====== RECORDS FOR THIS EXERCISE ======

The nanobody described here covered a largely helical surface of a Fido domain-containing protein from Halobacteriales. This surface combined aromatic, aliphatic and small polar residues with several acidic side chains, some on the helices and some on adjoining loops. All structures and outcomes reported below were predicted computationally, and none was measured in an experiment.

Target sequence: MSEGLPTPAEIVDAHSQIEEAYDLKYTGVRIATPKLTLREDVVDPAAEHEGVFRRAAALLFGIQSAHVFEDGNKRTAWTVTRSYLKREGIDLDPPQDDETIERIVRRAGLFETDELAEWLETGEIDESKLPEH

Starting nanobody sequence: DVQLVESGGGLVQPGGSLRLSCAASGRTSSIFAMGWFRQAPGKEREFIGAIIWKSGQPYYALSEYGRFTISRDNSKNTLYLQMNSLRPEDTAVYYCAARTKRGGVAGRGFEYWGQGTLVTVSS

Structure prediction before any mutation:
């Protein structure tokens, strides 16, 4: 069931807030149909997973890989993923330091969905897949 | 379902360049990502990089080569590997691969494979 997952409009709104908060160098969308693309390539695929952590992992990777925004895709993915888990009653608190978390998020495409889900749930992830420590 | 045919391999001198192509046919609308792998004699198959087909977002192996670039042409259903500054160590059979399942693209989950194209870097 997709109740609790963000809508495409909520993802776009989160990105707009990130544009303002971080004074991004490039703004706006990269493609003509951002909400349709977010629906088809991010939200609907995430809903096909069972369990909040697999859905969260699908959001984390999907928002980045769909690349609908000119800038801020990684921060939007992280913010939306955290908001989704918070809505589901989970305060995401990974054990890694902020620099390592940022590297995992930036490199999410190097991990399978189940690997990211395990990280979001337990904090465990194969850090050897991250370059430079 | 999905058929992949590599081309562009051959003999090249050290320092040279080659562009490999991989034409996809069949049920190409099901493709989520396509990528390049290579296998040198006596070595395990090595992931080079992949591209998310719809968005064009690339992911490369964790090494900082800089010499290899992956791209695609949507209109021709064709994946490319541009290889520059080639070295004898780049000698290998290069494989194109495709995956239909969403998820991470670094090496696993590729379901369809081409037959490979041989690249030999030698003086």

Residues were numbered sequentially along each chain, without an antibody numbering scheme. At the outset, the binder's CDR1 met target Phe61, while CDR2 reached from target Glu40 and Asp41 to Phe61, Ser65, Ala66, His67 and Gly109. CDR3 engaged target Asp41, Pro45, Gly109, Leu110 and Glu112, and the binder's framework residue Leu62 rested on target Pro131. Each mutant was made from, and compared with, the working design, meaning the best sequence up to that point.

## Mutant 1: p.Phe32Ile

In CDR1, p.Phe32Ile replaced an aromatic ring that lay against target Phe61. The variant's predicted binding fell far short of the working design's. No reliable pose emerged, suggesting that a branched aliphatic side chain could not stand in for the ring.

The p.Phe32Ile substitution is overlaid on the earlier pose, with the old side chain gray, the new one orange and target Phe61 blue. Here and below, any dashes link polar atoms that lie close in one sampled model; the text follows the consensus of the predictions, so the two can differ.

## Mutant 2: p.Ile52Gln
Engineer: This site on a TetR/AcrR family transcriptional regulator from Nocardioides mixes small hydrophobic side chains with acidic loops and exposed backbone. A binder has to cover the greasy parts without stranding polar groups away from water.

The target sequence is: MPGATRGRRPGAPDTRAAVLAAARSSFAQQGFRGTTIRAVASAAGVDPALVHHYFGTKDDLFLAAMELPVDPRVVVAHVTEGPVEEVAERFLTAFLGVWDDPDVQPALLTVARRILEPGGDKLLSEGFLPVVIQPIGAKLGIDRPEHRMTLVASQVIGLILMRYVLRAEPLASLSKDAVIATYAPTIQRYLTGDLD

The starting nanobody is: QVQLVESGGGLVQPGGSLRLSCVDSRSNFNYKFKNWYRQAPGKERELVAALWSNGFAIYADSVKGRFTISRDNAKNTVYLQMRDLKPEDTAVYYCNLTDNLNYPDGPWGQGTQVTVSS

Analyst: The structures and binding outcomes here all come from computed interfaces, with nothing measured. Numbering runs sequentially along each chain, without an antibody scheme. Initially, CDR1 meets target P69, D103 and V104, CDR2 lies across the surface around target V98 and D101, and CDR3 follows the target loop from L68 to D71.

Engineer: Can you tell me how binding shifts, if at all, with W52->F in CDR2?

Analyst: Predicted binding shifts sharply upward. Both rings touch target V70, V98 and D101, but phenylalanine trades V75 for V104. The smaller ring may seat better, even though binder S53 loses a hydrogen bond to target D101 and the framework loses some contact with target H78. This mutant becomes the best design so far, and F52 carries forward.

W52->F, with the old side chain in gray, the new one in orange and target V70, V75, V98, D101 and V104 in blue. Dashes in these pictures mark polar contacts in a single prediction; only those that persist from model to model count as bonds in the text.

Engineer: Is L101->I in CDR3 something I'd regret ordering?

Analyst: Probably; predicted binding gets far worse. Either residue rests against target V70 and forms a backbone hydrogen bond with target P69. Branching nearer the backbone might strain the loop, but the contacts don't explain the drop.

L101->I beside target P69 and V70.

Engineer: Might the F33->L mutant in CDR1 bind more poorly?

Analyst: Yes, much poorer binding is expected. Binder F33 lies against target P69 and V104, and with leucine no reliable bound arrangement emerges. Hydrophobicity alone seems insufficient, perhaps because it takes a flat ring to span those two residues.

======

YOUR GOAL: Nothing but the lines above from the one containing "Engineer: This site" through the one containing "The starting nanobody" should appear in the answer, each repeated exactly.

FINISHED EXERCISE:
Engineer: This site on a TetR/AcrR family transcriptional regulator from Nocardioides mixes small hydrophobic side chains with acidic loops and exposed backbone. A binder has to cover the greasy parts without stranding polar groups away from water.

The target sequence is: MPGATRGRRPGAPDTRAAVLAAARSSFAQQGFRGTTIRAVASAAGVDPALVHHYFGTKDDLFLAAMELPVDPRVVVAHVTEGPVEEVAERFLTAFLGVWDDPDVQPALLTVARRILEPGGDKLLSEGFLPVVIQPIGAKLGIDRPEHRMTLVASQVIGLILMRYVLRAEPLASLSKDAVIATYAPTIQRYLTGDLD

The starting nanobody is: QVQLVESGGGLVQPGGSLRLSCVDSRSNFNYKFKNWYRQAPGKERELVAALWSNGFAIYADSVKGRFTISRDNAKNTVYLQMRDLKPEDTAVYYCNLTDNLNYPDGPWGQGTQVTVSS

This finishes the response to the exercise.